Extracted records ->
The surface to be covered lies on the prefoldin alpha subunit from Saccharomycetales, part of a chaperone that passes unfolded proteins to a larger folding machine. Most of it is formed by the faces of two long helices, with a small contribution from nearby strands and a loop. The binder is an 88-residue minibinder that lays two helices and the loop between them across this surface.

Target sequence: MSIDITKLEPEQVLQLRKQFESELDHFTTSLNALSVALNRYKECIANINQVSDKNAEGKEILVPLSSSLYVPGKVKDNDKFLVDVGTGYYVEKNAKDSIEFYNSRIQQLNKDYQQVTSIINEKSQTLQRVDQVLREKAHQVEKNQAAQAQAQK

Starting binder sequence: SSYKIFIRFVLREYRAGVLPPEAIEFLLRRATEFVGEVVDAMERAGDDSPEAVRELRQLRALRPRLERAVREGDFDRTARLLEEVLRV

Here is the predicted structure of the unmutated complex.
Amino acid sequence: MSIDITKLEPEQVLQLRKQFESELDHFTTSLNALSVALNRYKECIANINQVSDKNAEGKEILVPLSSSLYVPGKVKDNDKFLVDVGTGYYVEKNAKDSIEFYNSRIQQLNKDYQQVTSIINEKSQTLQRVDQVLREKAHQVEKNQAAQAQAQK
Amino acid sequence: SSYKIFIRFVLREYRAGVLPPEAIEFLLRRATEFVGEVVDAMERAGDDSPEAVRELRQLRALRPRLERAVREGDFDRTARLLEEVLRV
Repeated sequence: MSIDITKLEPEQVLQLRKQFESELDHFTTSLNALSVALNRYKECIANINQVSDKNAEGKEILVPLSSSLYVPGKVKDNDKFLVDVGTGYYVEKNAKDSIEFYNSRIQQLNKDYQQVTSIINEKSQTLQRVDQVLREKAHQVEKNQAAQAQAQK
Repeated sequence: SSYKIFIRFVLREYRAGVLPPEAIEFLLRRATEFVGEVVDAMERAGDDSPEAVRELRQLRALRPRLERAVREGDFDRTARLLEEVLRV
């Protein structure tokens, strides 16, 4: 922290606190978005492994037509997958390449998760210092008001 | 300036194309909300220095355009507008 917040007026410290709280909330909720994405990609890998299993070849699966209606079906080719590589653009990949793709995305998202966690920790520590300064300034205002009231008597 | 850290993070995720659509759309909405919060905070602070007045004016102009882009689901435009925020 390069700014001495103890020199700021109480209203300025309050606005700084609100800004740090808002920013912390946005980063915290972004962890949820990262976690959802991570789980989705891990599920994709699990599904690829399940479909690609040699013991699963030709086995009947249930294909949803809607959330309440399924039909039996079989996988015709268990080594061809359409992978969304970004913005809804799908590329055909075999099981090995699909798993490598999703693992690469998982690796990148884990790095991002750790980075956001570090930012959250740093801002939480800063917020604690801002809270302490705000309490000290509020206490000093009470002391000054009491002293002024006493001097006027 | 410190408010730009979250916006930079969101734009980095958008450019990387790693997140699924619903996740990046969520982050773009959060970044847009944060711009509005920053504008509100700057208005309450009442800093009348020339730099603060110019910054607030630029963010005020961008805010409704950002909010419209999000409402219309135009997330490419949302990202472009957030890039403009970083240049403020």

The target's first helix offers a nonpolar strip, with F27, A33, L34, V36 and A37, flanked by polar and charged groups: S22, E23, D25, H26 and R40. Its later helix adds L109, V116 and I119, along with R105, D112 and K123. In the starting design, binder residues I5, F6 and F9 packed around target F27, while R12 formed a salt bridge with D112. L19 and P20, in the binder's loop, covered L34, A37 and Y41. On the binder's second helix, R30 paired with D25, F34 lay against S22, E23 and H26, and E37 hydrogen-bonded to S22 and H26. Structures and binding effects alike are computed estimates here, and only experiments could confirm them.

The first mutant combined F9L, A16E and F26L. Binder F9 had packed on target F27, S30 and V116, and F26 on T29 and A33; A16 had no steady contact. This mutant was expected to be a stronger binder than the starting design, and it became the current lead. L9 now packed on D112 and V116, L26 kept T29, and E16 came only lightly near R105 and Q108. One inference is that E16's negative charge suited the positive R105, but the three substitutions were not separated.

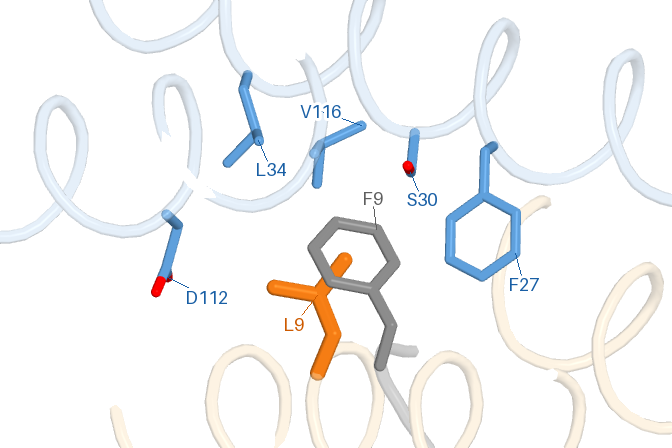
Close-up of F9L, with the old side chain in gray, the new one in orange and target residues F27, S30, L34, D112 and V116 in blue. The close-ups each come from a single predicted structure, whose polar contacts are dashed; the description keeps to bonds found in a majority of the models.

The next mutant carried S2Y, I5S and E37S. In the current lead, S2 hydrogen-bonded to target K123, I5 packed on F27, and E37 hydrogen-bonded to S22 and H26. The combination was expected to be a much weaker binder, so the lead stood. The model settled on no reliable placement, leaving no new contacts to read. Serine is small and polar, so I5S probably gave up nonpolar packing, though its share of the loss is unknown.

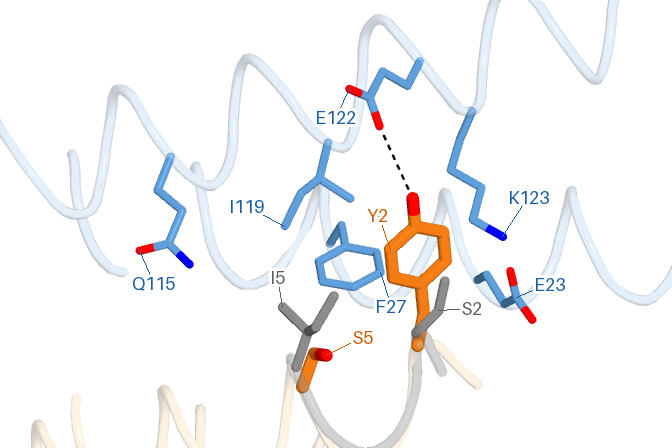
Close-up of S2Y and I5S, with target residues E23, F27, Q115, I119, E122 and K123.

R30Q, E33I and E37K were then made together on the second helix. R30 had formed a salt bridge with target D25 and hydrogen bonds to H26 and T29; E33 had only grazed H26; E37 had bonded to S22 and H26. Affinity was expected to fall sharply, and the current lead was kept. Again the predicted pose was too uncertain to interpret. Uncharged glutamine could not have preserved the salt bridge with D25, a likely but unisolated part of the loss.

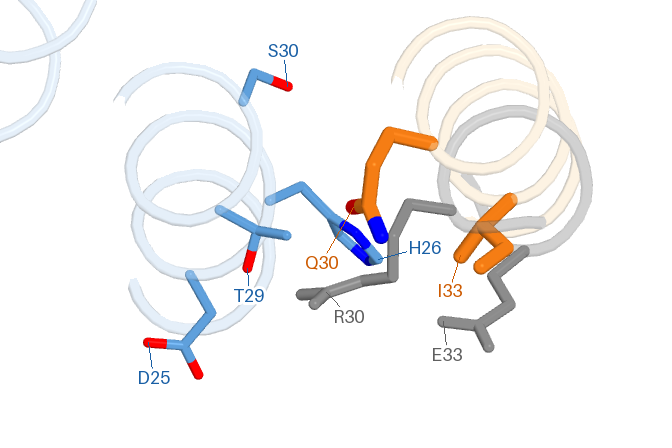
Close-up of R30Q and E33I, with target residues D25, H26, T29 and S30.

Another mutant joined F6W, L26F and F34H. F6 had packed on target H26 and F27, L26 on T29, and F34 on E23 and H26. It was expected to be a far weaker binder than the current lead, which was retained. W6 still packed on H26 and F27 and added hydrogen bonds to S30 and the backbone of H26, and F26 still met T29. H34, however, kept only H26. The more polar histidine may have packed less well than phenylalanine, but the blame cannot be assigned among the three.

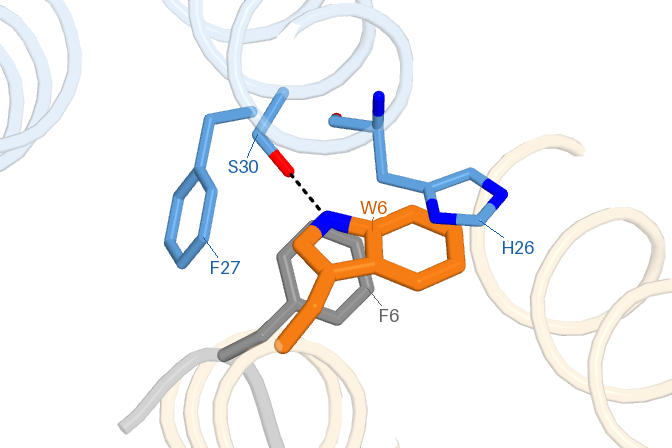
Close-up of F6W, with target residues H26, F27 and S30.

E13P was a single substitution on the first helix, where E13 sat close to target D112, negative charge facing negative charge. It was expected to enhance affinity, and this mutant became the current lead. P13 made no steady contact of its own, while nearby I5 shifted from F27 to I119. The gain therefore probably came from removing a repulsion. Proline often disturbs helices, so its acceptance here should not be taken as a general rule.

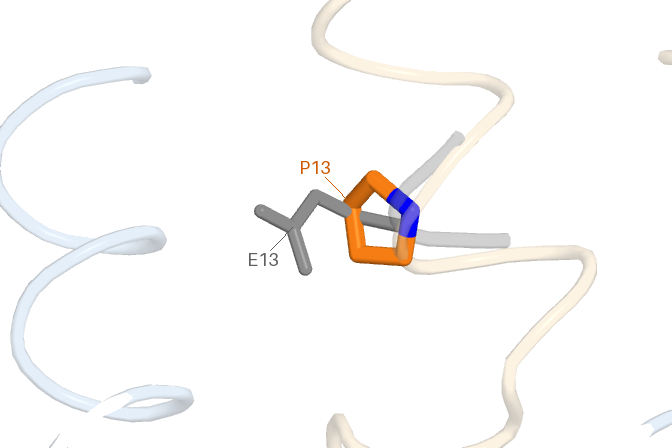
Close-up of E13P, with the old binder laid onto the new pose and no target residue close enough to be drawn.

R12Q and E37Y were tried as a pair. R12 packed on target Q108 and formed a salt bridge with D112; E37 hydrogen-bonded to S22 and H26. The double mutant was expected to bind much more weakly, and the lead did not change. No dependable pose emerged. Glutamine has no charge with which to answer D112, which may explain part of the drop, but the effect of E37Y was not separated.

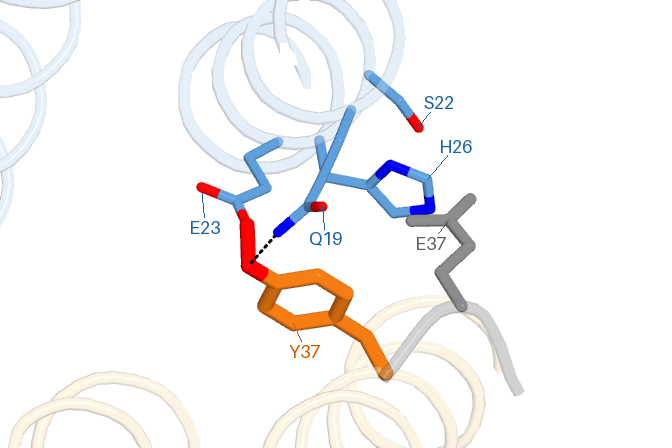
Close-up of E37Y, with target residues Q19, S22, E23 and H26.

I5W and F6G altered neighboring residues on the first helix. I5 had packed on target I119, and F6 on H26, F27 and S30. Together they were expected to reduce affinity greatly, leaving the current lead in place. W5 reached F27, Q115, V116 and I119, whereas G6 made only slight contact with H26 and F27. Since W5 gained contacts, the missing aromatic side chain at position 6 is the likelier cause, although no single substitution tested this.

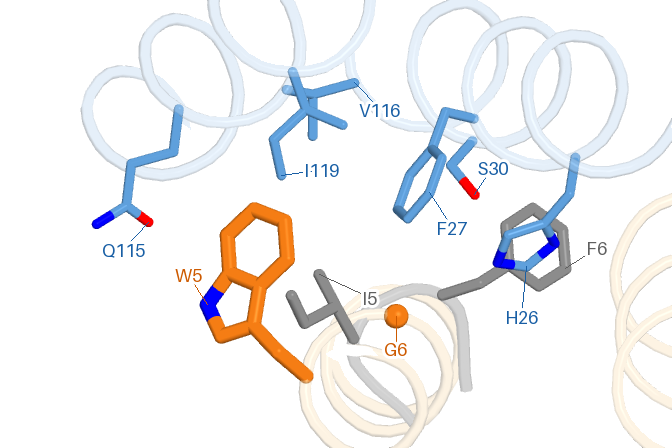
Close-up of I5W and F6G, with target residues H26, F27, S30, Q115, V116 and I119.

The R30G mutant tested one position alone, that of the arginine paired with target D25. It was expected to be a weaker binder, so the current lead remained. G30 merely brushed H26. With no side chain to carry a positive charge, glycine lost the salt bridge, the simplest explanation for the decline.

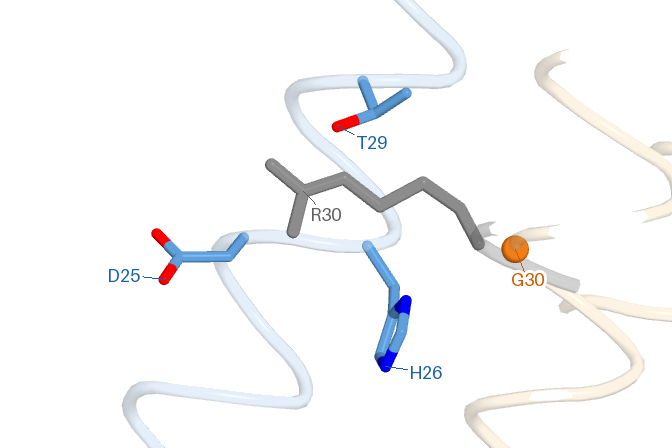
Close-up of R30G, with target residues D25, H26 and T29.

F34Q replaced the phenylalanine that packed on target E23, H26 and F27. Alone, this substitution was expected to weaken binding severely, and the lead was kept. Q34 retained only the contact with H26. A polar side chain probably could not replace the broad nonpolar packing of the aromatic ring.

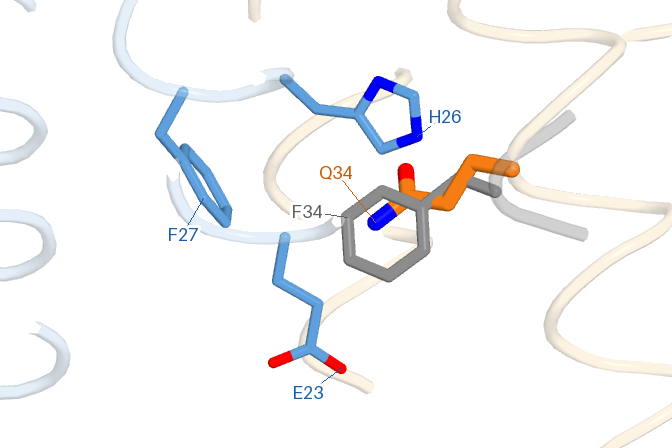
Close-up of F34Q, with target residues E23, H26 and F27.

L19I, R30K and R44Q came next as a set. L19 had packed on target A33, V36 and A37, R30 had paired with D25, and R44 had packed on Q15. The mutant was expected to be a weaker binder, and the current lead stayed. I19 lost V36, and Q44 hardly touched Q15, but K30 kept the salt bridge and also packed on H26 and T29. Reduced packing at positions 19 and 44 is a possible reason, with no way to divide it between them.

Exercise brief -> Output the material word for word, omitting its pictures.

Worked solution ->
The surface to be covered lies on the prefoldin alpha subunit from Saccharomycetales, part of a chaperone that passes unfolded proteins to a larger folding machine. Most of it is formed by the faces of two long helices, with a small contribution from nearby strands and a loop. The binder is an 88-residue minibinder that lays two helices and the loop between them across this surface.

Target sequence: MSIDITKLEPEQVLQLRKQFESELDHFTTSLNALSVALNRYKECIANINQVSDKNAEGKEILVPLSSSLYVPGKVKDNDKFLVDVGTGYYVEKNAKDSIEFYNSRIQQLNKDYQQVTSIINEKSQTLQRVDQVLREKAHQVEKNQAAQAQAQK

Starting binder sequence: SSYKIFIRFVLREYRAGVLPPEAIEFLLRRATEFVGEVVDAMERAGDDSPEAVRELRQLRALRPRLERAVREGDFDRTARLLEEVLRV

Here is the predicted structure of the unmutated complex.
Amino acid sequence: MSIDITKLEPEQVLQLRKQFESELDHFTTSLNALSVALNRYKECIANINQVSDKNAEGKEILVPLSSSLYVPGKVKDNDKFLVDVGTGYYVEKNAKDSIEFYNSRIQQLNKDYQQVTSIINEKSQTLQRVDQVLREKAHQVEKNQAAQAQAQK
Amino acid sequence: SSYKIFIRFVLREYRAGVLPPEAIEFLLRRATEFVGEVVDAMERAGDDSPEAVRELRQLRALRPRLERAVREGDFDRTARLLEEVLRV
Repeated sequence: MSIDITKLEPEQVLQLRKQFESELDHFTTSLNALSVALNRYKECIANINQVSDKNAEGKEILVPLSSSLYVPGKVKDNDKFLVDVGTGYYVEKNAKDSIEFYNSRIQQLNKDYQQVTSIINEKSQTLQRVDQVLREKAHQVEKNQAAQAQAQK
Repeated sequence: SSYKIFIRFVLREYRAGVLPPEAIEFLLRRATEFVGEVVDAMERAGDDSPEAVRELRQLRALRPRLERAVREGDFDRTARLLEEVLRV
């Protein structure tokens, strides 16, 4: 922290606190978005492994037509997958390449998760210092008001 | 300036194309909300220095355009507008 917040007026410290709280909330909720994405990609890998299993070849699966209606079906080719590589653009990949793709995305998202966690920790520590300064300034205002009231008597 | 850290993070995720659509759309909405919060905070602070007045004016102009882009689901435009925020 390069700014001495103890020199700021109480209203300025309050606005700084609100800004740090808002920013912390946005980063915290972004962890949820990262976690959802991570789980989705891990599920994709699990599904690829399940479909690609040699013991699963030709086995009947249930294909949803809607959330309440399924039909039996079989996988015709268990080594061809359409992978969304970004913005809804799908590329055909075999099981090995699909798993490598999703693992690469998982690796990148884990790095991002750790980075956001570090930012959250740093801002939480800063917020604690801002809270302490705000309490000290509020206490000093009470002391000054009491002293002024006493001097006027 | 410190408010730009979250916006930079969101734009980095958008450019990387790693997140699924619903996740990046969520982050773009959060970044847009944060711009509005920053504008509100700057208005309450009442800093009348020339730099603060110019910054607030630029963010005020961008805010409704950002909010419209999000409402219309135009997330490419949302990202472009957030890039403009970083240049403020």

The target's first helix offers a nonpolar strip, with F27, A33, L34, V36 and A37, flanked by polar and charged groups: S22, E23, D25, H26 and R40. Its later helix adds L109, V116 and I119, along with R105, D112 and K123. In the starting design, binder residues I5, F6 and F9 packed around target F27, while R12 formed a salt bridge with D112. L19 and P20, in the binder's loop, covered L34, A37 and Y41. On the binder's second helix, R30 paired with D25, F34 lay against S22, E23 and H26, and E37 hydrogen-bonded to S22 and H26. Structures and binding effects alike are computed estimates here, and only experiments could confirm them.

The first mutant combined F9L, A16E and F26L. Binder F9 had packed on target F27, S30 and V116, and F26 on T29 and A33; A16 had no steady contact. This mutant was expected to be a stronger binder than the starting design, and it became the current lead. L9 now packed on D112 and V116, L26 kept T29, and E16 came only lightly near R105 and Q108. One inference is that E16's negative charge suited the positive R105, but the three substitutions were not separated.

Close-up of F9L, with the old side chain in gray, the new one in orange and target residues F27, S30, L34, D112 and V116 in blue. The close-ups each come from a single predicted structure, whose polar contacts are dashed; the description keeps to bonds found in a majority of the models.

The next mutant carried S2Y, I5S and E37S. In the current lead, S2 hydrogen-bonded to target K123, I5 packed on F27, and E37 hydrogen-bonded to S22 and H26. The combination was expected to be a much weaker binder, so the lead stood. The model settled on no reliable placement, leaving no new contacts to read. Serine is small and polar, so I5S probably gave up nonpolar packing, though its share of the loss is unknown.

Close-up of S2Y and I5S, with target residues E23, F27, Q115, I119, E122 and K123.

R30Q, E33I and E37K were then made together on the second helix. R30 had formed a salt bridge with target D25 and hydrogen bonds to H26 and T29; E33 had only grazed H26; E37 had bonded to S22 and H26. Affinity was expected to fall sharply, and the current lead was kept. Again the predicted pose was too uncertain to interpret. Uncharged glutamine could not have preserved the salt bridge with D25, a likely but unisolated part of the loss.

Close-up of R30Q and E33I, with target residues D25, H26, T29 and S30.

Another mutant joined F6W, L26F and F34H. F6 had packed on target H26 and F27, L26 on T29, and F34 on E23 and H26. It was expected to be a far weaker binder than the current lead, which was retained. W6 still packed on H26 and F27 and added hydrogen bonds to S30 and the backbone of H26, and F26 still met T29. H34, however, kept only H26. The more polar histidine may have packed less well than phenylalanine, but the blame cannot be assigned among the three.

Close-up of F6W, with target residues H26, F27 and S30.

E13P was a single substitution on the first helix, where E13 sat close to target D112, negative charge facing negative charge. It was expected to enhance affinity, and this mutant became the current lead. P13 made no steady contact of its own, while nearby I5 shifted from F27 to I119. The gain therefore probably came from removing a repulsion. Proline often disturbs helices, so its acceptance here should not be taken as a general rule.

Close-up of E13P, with the old binder laid onto the new pose and no target residue close enough to be drawn.

R12Q and E37Y were tried as a pair. R12 packed on target Q108 and formed a salt bridge with D112; E37 hydrogen-bonded to S22 and H26. The double mutant was expected to bind much more weakly, and the lead did not change. No dependable pose emerged. Glutamine has no charge with which to answer D112, which may explain part of the drop, but the effect of E37Y was not separated.

Close-up of E37Y, with target residues Q19, S22, E23 and H26.

I5W and F6G altered neighboring residues on the first helix. I5 had packed on target I119, and F6 on H26, F27 and S30. Together they were expected to reduce affinity greatly, leaving the current lead in place. W5 reached F27, Q115, V116 and I119, whereas G6 made only slight contact with H26 and F27. Since W5 gained contacts, the missing aromatic side chain at position 6 is the likelier cause, although no single substitution tested this.

Close-up of I5W and F6G, with target residues H26, F27, S30, Q115, V116 and I119.

The R30G mutant tested one position alone, that of the arginine paired with target D25. It was expected to be a weaker binder, so the current lead remained. G30 merely brushed H26. With no side chain to carry a positive charge, glycine lost the salt bridge, the simplest explanation for the decline.

Close-up of R30G, with target residues D25, H26 and T29.

F34Q replaced the phenylalanine that packed on target E23, H26 and F27. Alone, this substitution was expected to weaken binding severely, and the lead was kept. Q34 retained only the contact with H26. A polar side chain probably could not replace the broad nonpolar packing of the aromatic ring.

Close-up of F34Q, with target residues E23, H26 and F27.

L19I, R30K and R44Q came next as a set. L19 had packed on target A33, V36 and A37, R30 had paired with D25, and R44 had packed on Q15. The mutant was expected to be a weaker binder, and the current lead stayed. I19 lost V36, and Q44 hardly touched Q15, but K30 kept the salt bridge and also packed on H26 and T29. Reduced packing at positions 19 and 44 is a possible reason, with no way to divide it between them.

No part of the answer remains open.